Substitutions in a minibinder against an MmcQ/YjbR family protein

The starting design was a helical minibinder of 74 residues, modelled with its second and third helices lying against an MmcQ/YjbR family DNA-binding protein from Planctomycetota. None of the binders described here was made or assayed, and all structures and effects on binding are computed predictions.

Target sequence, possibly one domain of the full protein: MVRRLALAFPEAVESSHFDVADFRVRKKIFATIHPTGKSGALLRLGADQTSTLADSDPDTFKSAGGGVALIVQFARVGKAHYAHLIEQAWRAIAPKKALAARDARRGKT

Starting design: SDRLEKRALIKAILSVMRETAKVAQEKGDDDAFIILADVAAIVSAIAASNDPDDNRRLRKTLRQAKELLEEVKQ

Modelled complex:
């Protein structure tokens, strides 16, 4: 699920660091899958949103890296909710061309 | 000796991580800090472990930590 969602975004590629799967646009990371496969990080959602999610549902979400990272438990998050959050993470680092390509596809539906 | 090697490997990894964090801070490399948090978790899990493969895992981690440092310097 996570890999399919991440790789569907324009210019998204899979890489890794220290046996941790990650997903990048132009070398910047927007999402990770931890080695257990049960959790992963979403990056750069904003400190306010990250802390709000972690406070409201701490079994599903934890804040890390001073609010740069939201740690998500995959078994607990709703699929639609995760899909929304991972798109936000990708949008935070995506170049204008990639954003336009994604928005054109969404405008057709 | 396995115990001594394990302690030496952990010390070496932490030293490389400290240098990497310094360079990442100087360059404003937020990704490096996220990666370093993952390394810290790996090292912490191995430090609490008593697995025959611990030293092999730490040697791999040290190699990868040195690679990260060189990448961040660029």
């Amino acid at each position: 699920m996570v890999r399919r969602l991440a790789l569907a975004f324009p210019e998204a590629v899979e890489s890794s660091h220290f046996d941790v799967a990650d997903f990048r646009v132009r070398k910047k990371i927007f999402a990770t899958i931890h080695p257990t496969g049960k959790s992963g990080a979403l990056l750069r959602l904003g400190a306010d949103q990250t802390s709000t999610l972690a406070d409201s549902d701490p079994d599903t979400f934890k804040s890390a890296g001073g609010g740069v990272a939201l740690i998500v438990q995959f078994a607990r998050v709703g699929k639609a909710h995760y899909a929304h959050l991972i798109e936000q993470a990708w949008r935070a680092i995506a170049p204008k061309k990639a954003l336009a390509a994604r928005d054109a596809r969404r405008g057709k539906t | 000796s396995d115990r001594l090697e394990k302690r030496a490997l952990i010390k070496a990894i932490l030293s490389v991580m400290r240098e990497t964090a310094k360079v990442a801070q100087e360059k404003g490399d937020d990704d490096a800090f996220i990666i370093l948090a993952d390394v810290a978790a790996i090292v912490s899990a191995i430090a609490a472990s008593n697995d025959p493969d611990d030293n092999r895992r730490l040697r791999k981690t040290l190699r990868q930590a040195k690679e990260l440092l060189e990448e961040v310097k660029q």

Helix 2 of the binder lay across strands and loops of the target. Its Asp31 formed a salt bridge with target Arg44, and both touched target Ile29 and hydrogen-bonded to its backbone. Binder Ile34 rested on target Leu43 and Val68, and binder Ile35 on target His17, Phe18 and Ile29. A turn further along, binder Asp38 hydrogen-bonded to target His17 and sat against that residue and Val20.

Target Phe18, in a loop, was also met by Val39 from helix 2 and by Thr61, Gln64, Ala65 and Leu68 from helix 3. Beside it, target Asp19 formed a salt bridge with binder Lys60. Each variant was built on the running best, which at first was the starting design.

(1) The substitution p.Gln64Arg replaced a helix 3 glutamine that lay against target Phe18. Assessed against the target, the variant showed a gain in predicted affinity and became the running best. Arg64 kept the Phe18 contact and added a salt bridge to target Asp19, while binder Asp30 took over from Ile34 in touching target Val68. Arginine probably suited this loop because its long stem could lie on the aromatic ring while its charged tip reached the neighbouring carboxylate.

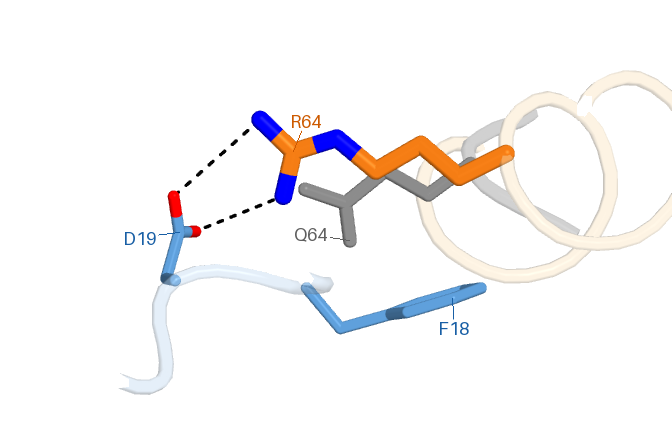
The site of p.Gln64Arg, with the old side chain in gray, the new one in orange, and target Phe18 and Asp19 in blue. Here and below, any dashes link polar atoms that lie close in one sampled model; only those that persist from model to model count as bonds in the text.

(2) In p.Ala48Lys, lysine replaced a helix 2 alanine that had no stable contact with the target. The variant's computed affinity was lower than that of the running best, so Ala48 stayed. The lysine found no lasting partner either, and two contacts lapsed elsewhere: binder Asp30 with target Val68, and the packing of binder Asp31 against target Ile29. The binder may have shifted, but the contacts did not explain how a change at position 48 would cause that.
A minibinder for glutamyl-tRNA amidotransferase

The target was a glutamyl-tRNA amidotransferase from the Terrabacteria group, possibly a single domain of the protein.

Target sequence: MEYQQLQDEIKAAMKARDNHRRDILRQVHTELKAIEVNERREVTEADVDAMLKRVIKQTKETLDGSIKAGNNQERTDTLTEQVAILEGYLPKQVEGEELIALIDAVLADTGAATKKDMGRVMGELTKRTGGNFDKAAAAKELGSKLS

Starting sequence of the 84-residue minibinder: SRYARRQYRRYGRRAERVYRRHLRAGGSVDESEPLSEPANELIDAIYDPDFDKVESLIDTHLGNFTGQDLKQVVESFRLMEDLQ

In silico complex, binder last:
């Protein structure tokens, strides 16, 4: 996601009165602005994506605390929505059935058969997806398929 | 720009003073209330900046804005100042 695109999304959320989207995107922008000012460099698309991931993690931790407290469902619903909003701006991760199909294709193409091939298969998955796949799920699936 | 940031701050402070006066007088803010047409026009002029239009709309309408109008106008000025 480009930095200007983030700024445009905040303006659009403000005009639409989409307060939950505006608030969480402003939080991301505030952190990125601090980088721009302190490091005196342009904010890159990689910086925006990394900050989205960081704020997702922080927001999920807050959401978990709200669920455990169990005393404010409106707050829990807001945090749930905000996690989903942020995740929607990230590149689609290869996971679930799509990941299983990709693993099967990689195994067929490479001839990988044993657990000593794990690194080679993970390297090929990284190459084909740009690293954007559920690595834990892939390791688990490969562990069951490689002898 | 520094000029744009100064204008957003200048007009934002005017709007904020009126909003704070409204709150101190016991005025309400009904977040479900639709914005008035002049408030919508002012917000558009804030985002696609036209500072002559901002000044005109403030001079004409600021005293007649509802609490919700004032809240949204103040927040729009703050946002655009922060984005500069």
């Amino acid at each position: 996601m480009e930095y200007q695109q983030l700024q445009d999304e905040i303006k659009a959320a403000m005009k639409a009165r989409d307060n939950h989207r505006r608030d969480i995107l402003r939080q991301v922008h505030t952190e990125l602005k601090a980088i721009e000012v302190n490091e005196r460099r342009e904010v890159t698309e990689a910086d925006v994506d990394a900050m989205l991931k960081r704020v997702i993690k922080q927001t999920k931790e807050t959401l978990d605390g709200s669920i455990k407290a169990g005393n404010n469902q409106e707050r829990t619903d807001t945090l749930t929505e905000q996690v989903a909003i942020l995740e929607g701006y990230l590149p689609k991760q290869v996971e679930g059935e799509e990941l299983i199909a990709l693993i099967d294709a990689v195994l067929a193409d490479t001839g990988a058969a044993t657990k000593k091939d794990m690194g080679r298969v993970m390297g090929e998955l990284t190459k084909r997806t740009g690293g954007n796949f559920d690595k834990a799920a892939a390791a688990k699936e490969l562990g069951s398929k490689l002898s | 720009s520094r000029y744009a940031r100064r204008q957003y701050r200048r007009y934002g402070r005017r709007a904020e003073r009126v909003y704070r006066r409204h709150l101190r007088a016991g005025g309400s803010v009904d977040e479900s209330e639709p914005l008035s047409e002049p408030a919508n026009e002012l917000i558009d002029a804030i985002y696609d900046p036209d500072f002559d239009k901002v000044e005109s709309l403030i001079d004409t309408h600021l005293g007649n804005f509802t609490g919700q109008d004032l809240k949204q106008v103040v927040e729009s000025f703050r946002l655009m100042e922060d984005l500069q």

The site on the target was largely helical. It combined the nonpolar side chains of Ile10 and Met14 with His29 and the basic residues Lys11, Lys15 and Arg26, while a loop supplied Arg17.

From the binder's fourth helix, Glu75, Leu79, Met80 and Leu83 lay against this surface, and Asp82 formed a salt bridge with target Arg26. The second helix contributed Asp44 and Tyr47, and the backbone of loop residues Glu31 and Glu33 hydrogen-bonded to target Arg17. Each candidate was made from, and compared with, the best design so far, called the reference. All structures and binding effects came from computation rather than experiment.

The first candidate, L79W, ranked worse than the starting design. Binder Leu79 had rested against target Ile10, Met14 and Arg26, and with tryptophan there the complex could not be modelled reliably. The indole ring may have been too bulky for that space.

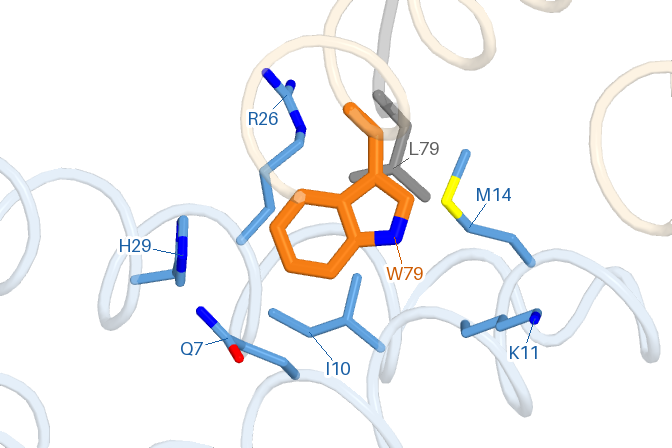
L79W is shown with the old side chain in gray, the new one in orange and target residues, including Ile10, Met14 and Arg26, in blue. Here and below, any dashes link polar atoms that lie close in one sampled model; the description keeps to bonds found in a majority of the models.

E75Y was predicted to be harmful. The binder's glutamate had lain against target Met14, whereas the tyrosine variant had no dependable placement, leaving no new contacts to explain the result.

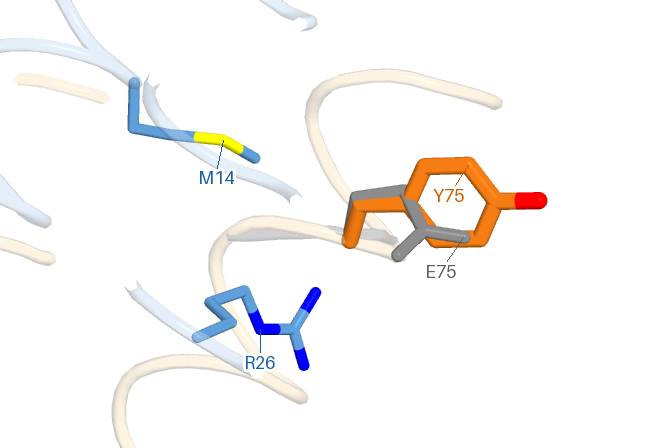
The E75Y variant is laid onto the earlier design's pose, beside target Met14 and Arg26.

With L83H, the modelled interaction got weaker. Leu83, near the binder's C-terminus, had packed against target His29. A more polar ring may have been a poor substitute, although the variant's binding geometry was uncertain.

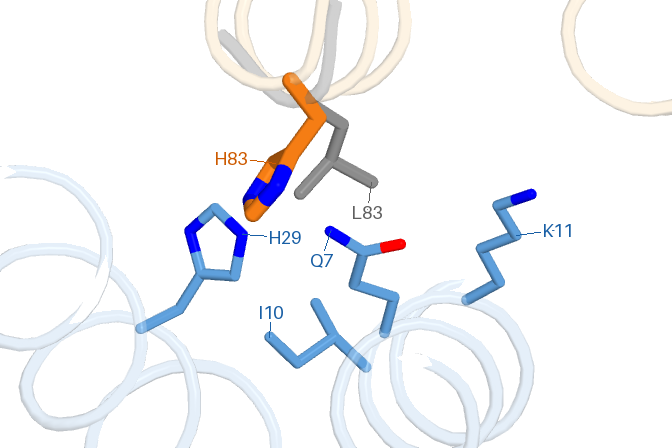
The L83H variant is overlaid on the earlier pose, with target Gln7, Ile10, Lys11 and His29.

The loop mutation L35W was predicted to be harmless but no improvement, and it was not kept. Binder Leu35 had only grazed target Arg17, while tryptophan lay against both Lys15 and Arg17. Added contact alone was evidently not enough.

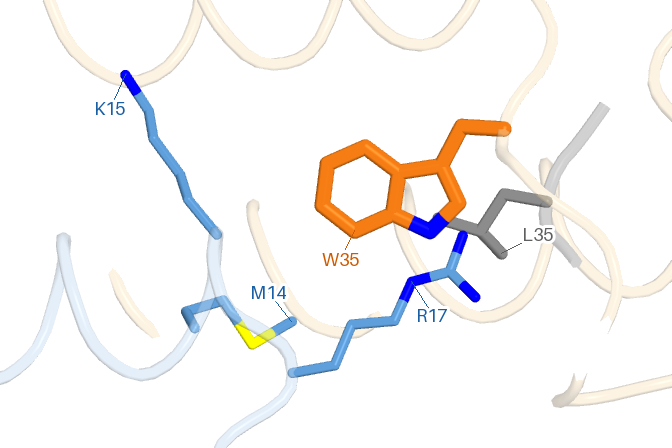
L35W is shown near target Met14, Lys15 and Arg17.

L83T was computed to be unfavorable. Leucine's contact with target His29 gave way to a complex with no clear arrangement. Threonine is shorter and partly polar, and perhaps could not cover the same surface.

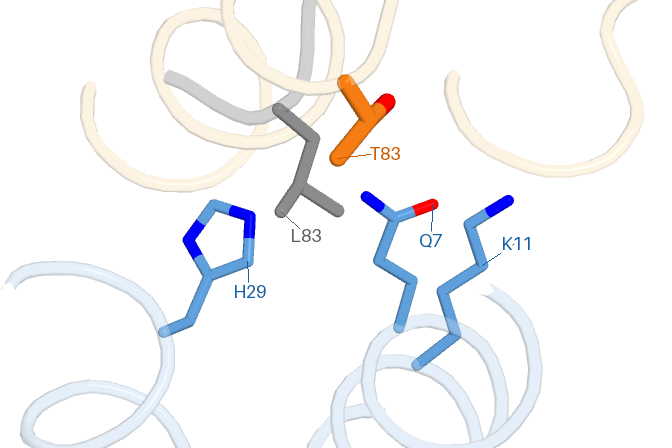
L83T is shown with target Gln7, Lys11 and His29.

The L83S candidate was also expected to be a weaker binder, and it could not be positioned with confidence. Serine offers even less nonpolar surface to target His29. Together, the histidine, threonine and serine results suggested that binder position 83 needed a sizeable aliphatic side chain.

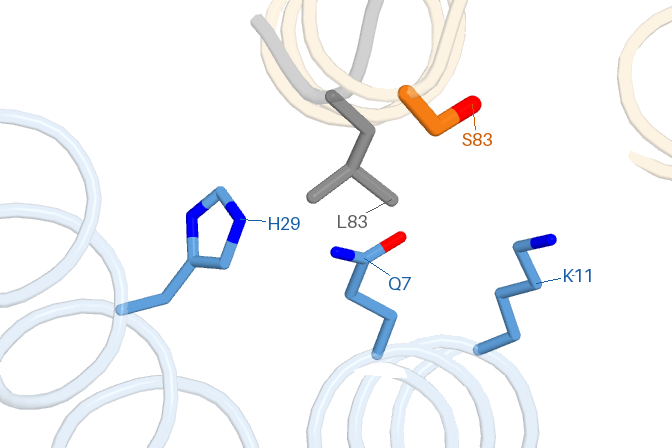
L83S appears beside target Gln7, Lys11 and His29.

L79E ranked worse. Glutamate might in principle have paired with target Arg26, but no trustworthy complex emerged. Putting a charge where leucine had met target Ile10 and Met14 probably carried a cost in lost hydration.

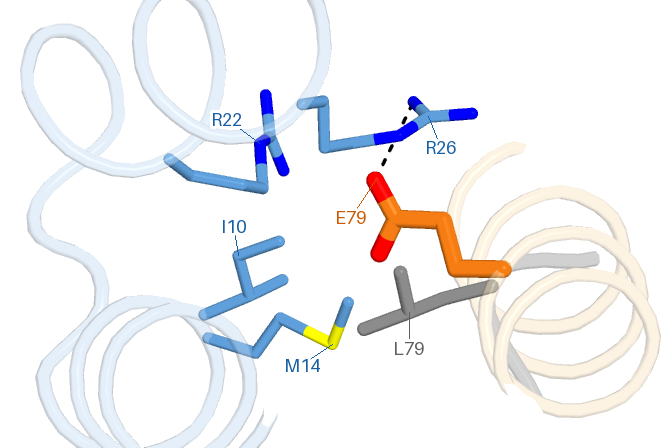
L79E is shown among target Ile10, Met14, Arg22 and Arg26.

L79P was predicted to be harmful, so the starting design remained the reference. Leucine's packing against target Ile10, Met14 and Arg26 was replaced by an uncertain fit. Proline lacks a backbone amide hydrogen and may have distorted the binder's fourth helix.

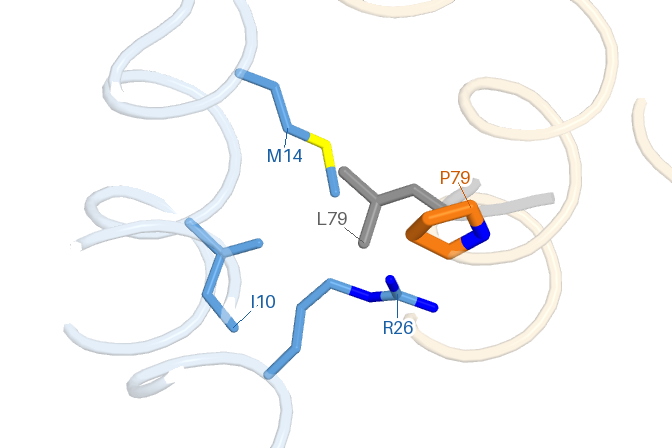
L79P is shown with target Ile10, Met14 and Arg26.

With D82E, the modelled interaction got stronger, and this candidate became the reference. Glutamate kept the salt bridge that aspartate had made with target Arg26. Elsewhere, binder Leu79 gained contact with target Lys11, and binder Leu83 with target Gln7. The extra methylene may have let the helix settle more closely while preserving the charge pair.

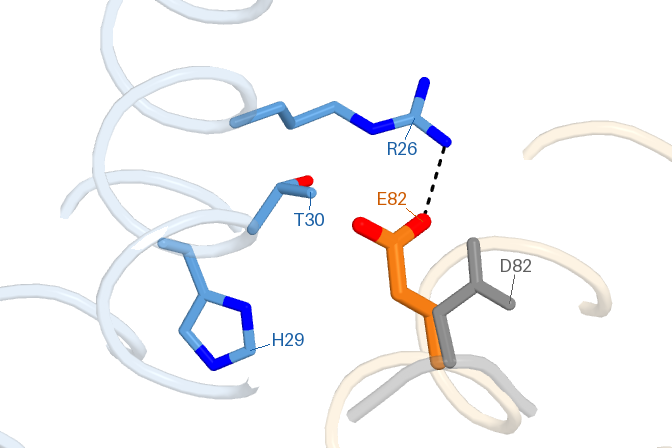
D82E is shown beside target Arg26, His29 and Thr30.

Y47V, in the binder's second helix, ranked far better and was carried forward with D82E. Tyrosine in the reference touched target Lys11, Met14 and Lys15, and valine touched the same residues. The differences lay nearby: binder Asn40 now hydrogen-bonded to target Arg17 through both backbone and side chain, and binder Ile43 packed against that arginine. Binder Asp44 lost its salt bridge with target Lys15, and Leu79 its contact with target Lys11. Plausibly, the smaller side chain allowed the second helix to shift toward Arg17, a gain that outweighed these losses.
────────────────────
What should come back is an exact copy of the lines above from the line with "L79E ranked worse." to the line with "L79P is shown", both included, minus the pictures.

L79E ranked worse. Glutamate might in principle have paired with target Arg26, but no trustworthy complex emerged. Putting a charge where leucine had met target Ile10 and Met14 probably carried a cost in lost hydration.

L79E is shown among target Ile10, Met14, Arg22 and Arg26.

L79P was predicted to be harmful, so the starting design remained the reference. Leucine's packing against target Ile10, Met14 and Arg26 was replaced by an uncertain fit. Proline lacks a backbone amide hydrogen and may have distorted the binder's fourth helix.

L79P is shown with target Ile10, Met14 and Arg26.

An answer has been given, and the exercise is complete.